**Problem statement**
Leave out the pictures and repeat exactly the lines from the one containing "Tutor: Together they" through the end of the records.
**** Data provided
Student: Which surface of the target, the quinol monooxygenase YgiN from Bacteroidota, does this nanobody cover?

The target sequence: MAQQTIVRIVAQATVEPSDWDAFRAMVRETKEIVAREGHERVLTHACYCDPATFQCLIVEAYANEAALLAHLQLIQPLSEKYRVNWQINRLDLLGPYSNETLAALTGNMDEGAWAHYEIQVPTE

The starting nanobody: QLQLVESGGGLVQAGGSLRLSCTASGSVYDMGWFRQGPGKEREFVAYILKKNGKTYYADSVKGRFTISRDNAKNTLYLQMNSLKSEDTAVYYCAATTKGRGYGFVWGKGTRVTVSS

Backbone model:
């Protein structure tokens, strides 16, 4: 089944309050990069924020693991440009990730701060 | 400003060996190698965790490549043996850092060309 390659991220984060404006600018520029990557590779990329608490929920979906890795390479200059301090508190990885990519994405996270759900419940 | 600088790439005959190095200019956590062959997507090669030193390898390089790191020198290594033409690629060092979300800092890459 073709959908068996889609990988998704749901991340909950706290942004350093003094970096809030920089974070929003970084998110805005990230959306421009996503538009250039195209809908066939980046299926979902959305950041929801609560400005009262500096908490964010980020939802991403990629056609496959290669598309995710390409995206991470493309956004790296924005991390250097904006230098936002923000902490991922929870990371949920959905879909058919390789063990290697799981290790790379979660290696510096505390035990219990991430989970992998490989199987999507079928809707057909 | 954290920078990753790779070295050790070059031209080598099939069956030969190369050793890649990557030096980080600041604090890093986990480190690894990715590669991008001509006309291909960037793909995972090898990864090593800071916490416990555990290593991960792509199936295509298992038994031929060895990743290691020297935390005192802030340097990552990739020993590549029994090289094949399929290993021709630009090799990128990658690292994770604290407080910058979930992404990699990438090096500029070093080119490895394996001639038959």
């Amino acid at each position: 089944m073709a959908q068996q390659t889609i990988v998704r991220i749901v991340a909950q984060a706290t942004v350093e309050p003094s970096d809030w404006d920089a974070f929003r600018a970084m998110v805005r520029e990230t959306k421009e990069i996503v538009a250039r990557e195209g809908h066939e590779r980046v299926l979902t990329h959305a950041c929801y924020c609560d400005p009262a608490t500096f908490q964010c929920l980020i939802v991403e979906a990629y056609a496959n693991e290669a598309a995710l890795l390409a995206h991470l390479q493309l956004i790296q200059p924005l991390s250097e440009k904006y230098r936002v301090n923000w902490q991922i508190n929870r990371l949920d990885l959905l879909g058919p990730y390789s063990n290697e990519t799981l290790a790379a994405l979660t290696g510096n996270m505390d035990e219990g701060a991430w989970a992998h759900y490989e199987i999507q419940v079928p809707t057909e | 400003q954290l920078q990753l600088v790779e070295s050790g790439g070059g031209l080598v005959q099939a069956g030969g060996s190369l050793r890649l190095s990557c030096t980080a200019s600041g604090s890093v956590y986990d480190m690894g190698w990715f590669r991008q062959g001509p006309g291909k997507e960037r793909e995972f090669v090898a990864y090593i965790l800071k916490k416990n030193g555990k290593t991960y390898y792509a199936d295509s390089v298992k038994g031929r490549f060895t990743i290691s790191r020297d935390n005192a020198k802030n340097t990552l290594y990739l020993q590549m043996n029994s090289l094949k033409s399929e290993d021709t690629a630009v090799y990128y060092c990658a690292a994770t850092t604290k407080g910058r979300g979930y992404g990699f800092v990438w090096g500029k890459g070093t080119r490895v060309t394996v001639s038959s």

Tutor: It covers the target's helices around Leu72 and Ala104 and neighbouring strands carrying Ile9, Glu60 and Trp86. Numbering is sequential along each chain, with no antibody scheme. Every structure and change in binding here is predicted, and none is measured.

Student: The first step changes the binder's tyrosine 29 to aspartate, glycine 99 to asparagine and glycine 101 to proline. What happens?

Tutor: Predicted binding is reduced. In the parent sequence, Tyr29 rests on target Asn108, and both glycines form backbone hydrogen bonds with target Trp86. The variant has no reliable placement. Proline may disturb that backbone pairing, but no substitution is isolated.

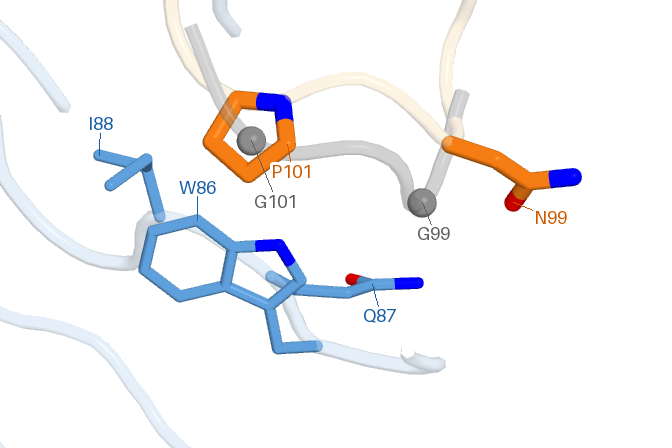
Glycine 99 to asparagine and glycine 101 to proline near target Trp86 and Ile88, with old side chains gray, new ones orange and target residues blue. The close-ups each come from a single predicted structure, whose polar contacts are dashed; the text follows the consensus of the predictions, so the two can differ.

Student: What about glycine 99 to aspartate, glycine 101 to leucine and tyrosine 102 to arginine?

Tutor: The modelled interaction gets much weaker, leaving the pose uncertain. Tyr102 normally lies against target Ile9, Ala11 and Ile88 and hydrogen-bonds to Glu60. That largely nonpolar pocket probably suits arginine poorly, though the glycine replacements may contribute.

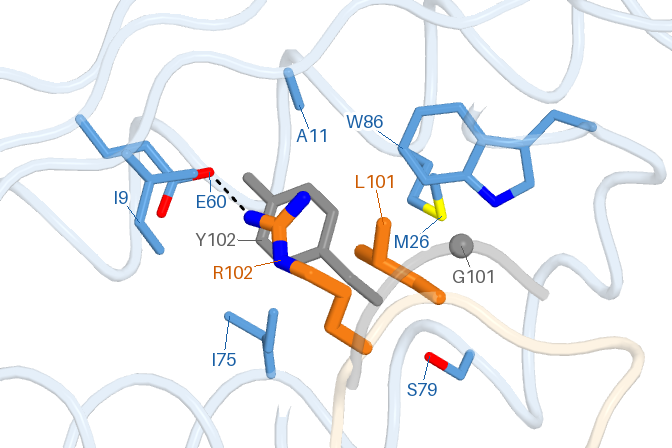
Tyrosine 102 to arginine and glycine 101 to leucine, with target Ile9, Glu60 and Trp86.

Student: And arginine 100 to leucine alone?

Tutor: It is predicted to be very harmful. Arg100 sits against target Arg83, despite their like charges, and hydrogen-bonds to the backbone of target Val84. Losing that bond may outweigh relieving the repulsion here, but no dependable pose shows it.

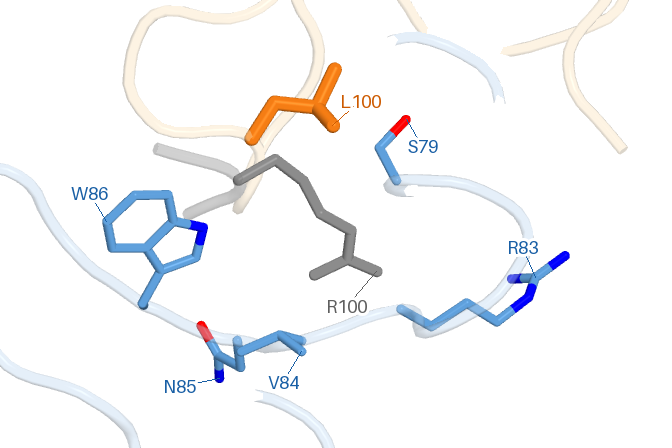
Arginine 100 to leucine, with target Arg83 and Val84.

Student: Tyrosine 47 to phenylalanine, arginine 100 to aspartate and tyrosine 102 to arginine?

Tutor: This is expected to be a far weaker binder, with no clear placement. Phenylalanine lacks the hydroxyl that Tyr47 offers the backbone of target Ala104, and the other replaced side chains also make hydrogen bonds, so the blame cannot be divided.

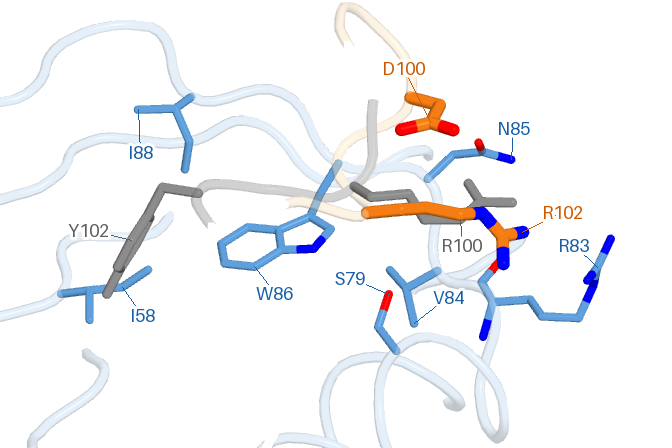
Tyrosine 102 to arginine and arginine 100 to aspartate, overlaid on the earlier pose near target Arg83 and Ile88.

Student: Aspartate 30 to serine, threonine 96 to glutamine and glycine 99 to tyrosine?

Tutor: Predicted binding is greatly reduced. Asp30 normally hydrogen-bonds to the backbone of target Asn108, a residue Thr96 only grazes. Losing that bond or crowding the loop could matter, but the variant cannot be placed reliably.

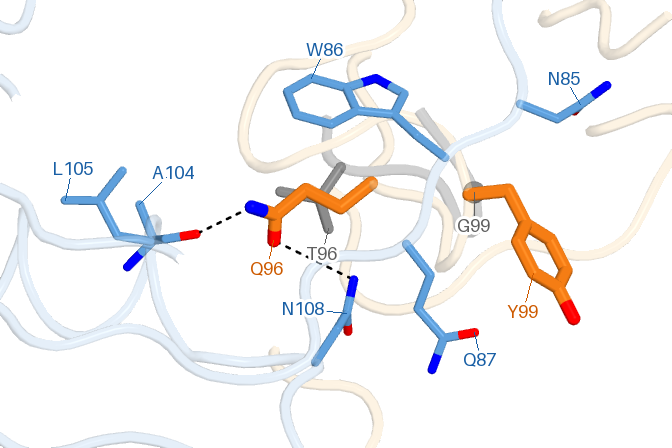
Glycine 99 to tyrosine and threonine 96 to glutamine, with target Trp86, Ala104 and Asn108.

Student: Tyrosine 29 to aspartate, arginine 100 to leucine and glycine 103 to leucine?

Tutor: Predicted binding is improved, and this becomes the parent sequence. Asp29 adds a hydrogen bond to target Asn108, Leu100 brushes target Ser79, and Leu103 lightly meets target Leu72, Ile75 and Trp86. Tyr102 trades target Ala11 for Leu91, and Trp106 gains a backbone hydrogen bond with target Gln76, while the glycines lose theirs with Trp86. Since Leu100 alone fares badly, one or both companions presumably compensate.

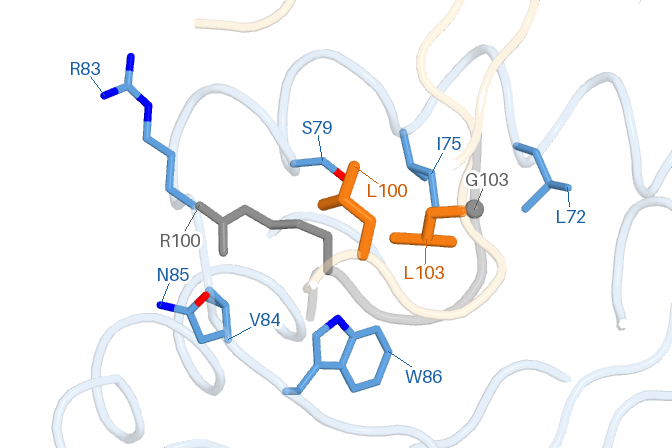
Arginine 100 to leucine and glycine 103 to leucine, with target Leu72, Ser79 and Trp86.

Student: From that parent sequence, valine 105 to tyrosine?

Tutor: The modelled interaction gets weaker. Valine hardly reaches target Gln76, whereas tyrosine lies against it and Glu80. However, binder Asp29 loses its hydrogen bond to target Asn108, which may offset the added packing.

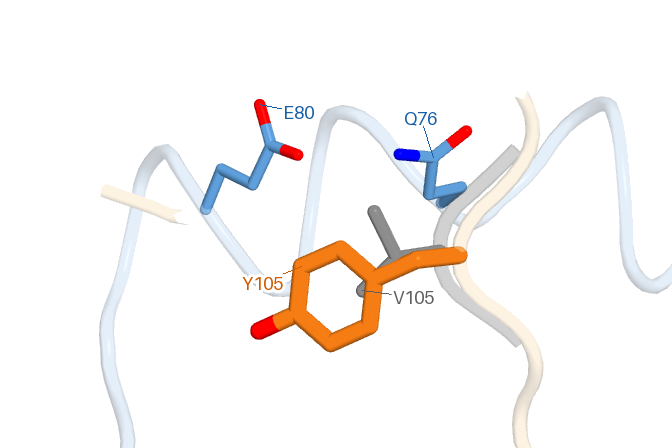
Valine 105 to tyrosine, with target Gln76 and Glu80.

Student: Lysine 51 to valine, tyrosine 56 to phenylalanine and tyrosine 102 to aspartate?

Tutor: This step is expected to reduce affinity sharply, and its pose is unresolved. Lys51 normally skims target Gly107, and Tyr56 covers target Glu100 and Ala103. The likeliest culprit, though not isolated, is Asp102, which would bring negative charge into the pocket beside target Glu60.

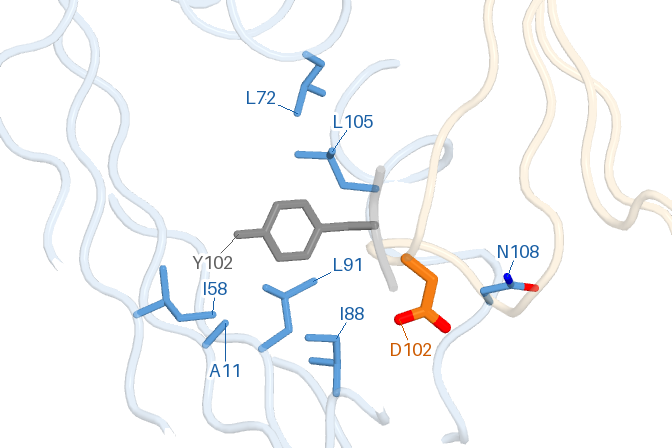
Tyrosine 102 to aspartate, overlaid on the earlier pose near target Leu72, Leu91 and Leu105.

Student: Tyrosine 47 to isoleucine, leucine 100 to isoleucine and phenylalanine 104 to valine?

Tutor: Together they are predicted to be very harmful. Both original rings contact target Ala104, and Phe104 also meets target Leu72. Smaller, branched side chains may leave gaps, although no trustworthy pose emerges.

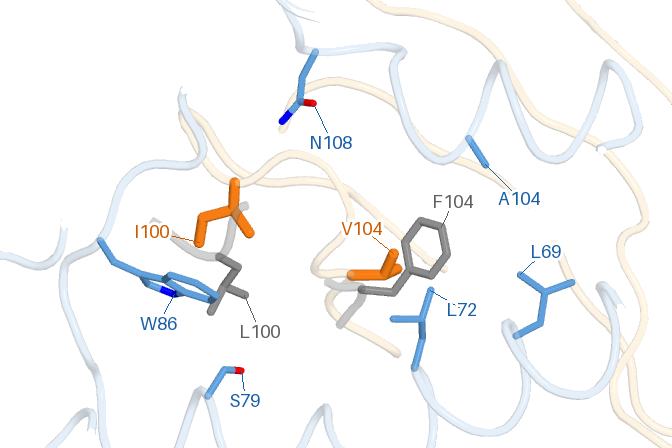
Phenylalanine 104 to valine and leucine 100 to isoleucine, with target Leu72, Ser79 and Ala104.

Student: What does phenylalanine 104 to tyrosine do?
********
**Output of the task**
Tutor: Together they are predicted to be very harmful. Both original rings contact target Ala104, and Phe104 also meets target Leu72. Smaller, branched side chains may leave gaps, although no trustworthy pose emerges.

Phenylalanine 104 to valine and leucine 100 to isoleucine, with target Leu72, Ser79 and Ala104.

Student: What does phenylalanine 104 to tyrosine do?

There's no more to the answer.